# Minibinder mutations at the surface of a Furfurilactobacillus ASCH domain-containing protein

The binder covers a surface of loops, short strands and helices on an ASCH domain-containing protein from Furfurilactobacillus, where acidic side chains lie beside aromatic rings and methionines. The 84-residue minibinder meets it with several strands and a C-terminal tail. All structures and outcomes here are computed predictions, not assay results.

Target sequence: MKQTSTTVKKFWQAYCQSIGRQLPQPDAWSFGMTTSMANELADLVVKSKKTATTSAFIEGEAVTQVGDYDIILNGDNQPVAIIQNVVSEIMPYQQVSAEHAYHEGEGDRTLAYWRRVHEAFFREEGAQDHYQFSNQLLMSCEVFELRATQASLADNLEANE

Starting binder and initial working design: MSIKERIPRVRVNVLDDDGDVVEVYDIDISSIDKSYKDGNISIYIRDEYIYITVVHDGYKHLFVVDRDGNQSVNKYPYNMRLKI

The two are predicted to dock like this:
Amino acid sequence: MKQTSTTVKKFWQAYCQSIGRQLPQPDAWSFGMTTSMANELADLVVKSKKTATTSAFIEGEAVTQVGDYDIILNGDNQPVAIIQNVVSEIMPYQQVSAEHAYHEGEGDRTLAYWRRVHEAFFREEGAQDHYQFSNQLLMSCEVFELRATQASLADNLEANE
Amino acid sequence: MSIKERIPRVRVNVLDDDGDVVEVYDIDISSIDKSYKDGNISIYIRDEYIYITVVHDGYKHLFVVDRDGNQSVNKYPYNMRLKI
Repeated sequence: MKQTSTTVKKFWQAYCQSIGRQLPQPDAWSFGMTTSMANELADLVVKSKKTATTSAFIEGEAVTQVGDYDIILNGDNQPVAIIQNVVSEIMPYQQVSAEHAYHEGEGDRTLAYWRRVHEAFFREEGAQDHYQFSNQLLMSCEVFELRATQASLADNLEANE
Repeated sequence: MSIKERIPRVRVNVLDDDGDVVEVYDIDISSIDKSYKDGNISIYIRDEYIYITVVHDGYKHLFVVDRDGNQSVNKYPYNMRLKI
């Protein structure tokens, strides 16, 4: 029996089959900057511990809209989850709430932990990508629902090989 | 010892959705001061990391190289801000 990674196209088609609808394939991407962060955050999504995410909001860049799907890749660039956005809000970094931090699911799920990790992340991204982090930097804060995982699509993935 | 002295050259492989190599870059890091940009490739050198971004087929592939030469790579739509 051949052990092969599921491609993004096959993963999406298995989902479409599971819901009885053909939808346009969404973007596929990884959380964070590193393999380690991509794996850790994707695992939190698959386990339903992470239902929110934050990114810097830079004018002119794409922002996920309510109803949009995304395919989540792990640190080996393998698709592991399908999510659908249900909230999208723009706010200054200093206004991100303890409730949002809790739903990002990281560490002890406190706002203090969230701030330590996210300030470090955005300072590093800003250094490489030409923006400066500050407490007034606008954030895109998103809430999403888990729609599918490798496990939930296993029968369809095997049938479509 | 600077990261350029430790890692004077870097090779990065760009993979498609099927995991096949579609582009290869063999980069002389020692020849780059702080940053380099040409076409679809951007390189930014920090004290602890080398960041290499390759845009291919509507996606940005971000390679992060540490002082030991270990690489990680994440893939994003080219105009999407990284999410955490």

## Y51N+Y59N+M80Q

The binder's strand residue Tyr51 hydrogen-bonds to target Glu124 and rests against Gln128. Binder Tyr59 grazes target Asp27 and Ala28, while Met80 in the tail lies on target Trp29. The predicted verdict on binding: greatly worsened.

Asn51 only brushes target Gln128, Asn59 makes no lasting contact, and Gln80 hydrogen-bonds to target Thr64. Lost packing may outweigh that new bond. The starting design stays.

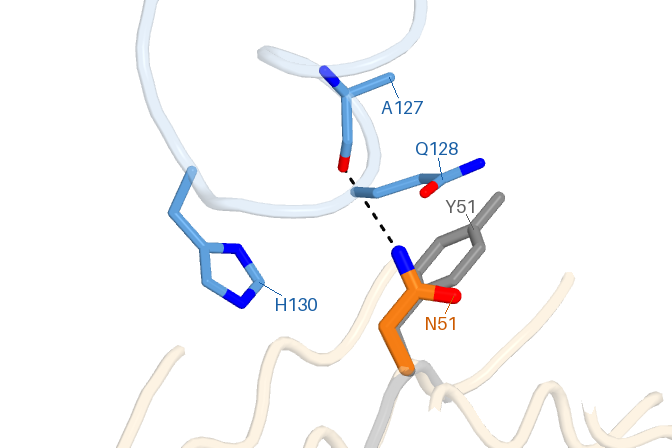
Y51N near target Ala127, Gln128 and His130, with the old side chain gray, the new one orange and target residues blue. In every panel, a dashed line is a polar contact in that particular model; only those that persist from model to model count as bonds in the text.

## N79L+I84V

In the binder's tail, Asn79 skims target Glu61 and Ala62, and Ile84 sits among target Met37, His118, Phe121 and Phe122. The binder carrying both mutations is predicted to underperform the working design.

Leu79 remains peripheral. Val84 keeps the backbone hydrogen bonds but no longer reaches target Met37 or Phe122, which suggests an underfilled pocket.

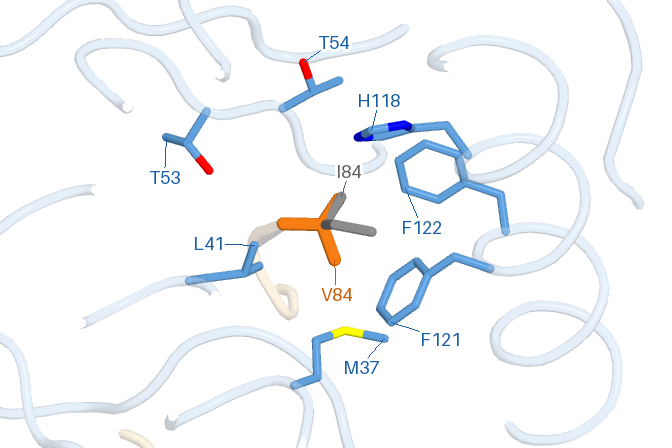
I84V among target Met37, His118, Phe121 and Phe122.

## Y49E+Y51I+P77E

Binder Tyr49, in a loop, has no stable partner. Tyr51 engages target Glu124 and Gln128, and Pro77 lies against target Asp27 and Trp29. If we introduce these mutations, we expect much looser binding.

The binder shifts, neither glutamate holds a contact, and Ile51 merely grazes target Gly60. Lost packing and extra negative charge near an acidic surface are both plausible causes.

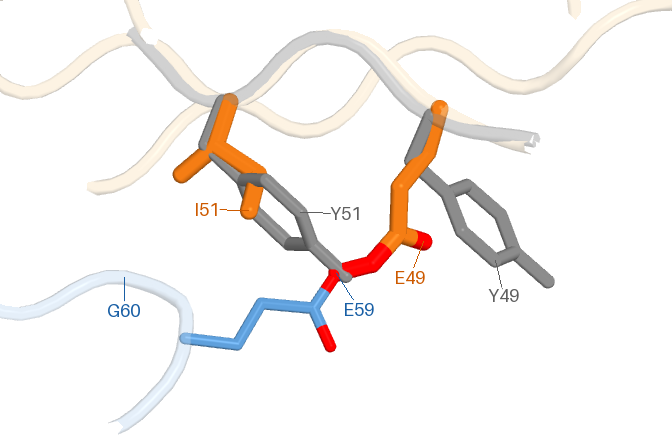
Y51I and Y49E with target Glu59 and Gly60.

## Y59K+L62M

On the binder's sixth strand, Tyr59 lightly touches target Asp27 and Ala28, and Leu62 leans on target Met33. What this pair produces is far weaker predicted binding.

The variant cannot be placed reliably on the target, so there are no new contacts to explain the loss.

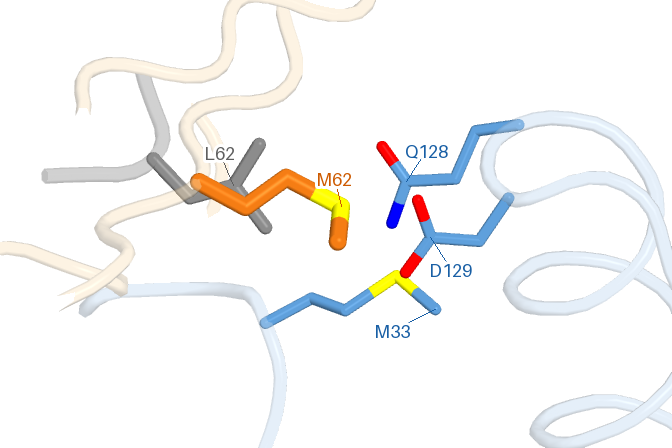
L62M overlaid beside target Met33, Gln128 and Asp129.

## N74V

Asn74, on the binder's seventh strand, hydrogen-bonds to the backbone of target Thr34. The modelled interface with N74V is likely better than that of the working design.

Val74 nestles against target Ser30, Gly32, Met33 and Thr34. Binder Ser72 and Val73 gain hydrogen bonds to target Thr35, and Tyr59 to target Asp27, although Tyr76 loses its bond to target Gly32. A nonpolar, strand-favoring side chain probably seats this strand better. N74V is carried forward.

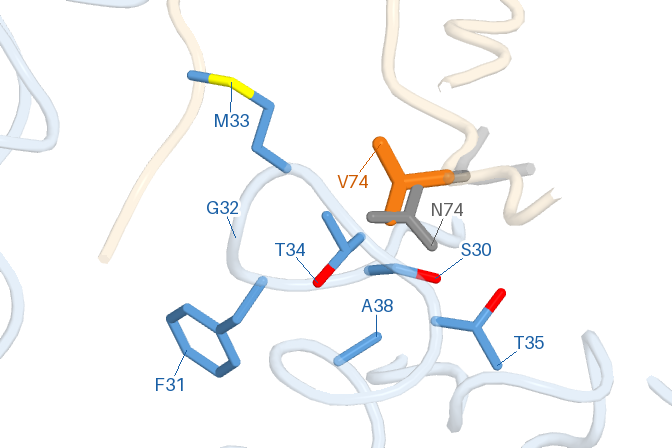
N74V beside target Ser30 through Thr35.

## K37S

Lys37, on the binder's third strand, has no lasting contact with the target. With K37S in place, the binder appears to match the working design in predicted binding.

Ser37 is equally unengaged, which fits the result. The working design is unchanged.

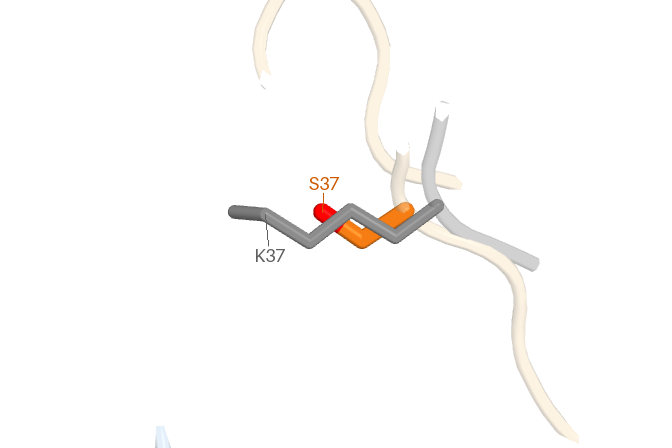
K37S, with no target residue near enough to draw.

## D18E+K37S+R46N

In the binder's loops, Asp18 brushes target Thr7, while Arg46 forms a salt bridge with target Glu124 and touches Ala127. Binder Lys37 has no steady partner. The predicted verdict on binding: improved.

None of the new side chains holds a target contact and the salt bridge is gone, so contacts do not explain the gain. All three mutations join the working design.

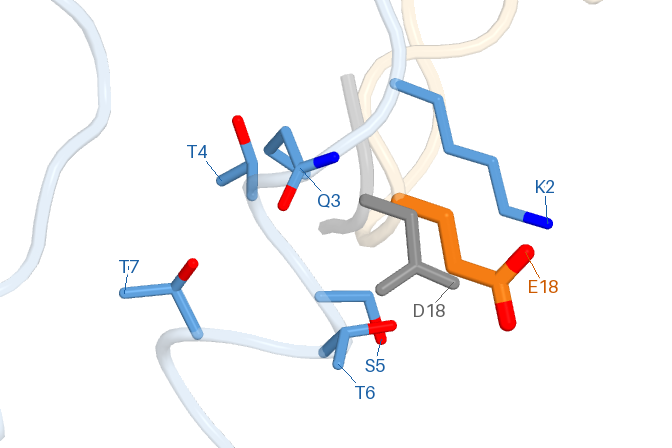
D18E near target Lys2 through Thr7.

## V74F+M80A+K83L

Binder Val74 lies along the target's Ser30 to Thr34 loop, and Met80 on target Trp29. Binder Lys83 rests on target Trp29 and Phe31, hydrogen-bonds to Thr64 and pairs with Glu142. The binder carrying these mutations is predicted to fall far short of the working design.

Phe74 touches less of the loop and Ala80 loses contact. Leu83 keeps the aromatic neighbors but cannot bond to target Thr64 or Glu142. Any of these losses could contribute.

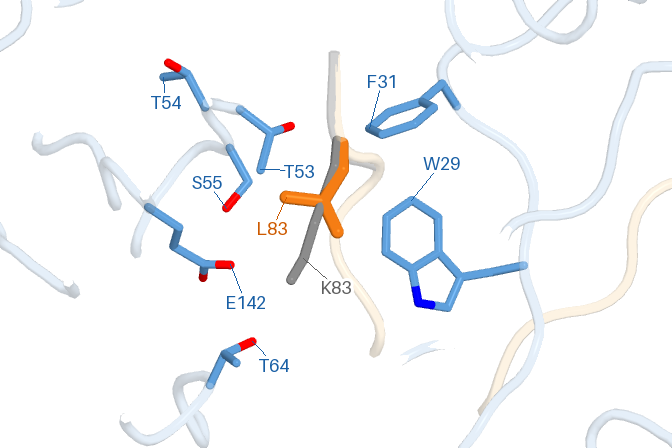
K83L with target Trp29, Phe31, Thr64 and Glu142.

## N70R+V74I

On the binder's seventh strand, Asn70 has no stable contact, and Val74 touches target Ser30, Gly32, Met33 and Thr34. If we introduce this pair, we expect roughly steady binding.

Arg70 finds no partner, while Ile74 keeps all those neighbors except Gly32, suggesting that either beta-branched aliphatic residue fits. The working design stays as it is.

:: WHAT YOU NEED TO DO ::
Skipping the pictures, print the lines in the listing above exactly as written, starting at the line with "None of the" and ending at the line with "## V74F+M80A+K83L", both included.

:: COMPLETED TASK ::
None of the new side chains holds a target contact and the salt bridge is gone, so contacts do not explain the gain. All three mutations join the working design.

D18E near target Lys2 through Thr7.

## V74F+M80A+K83L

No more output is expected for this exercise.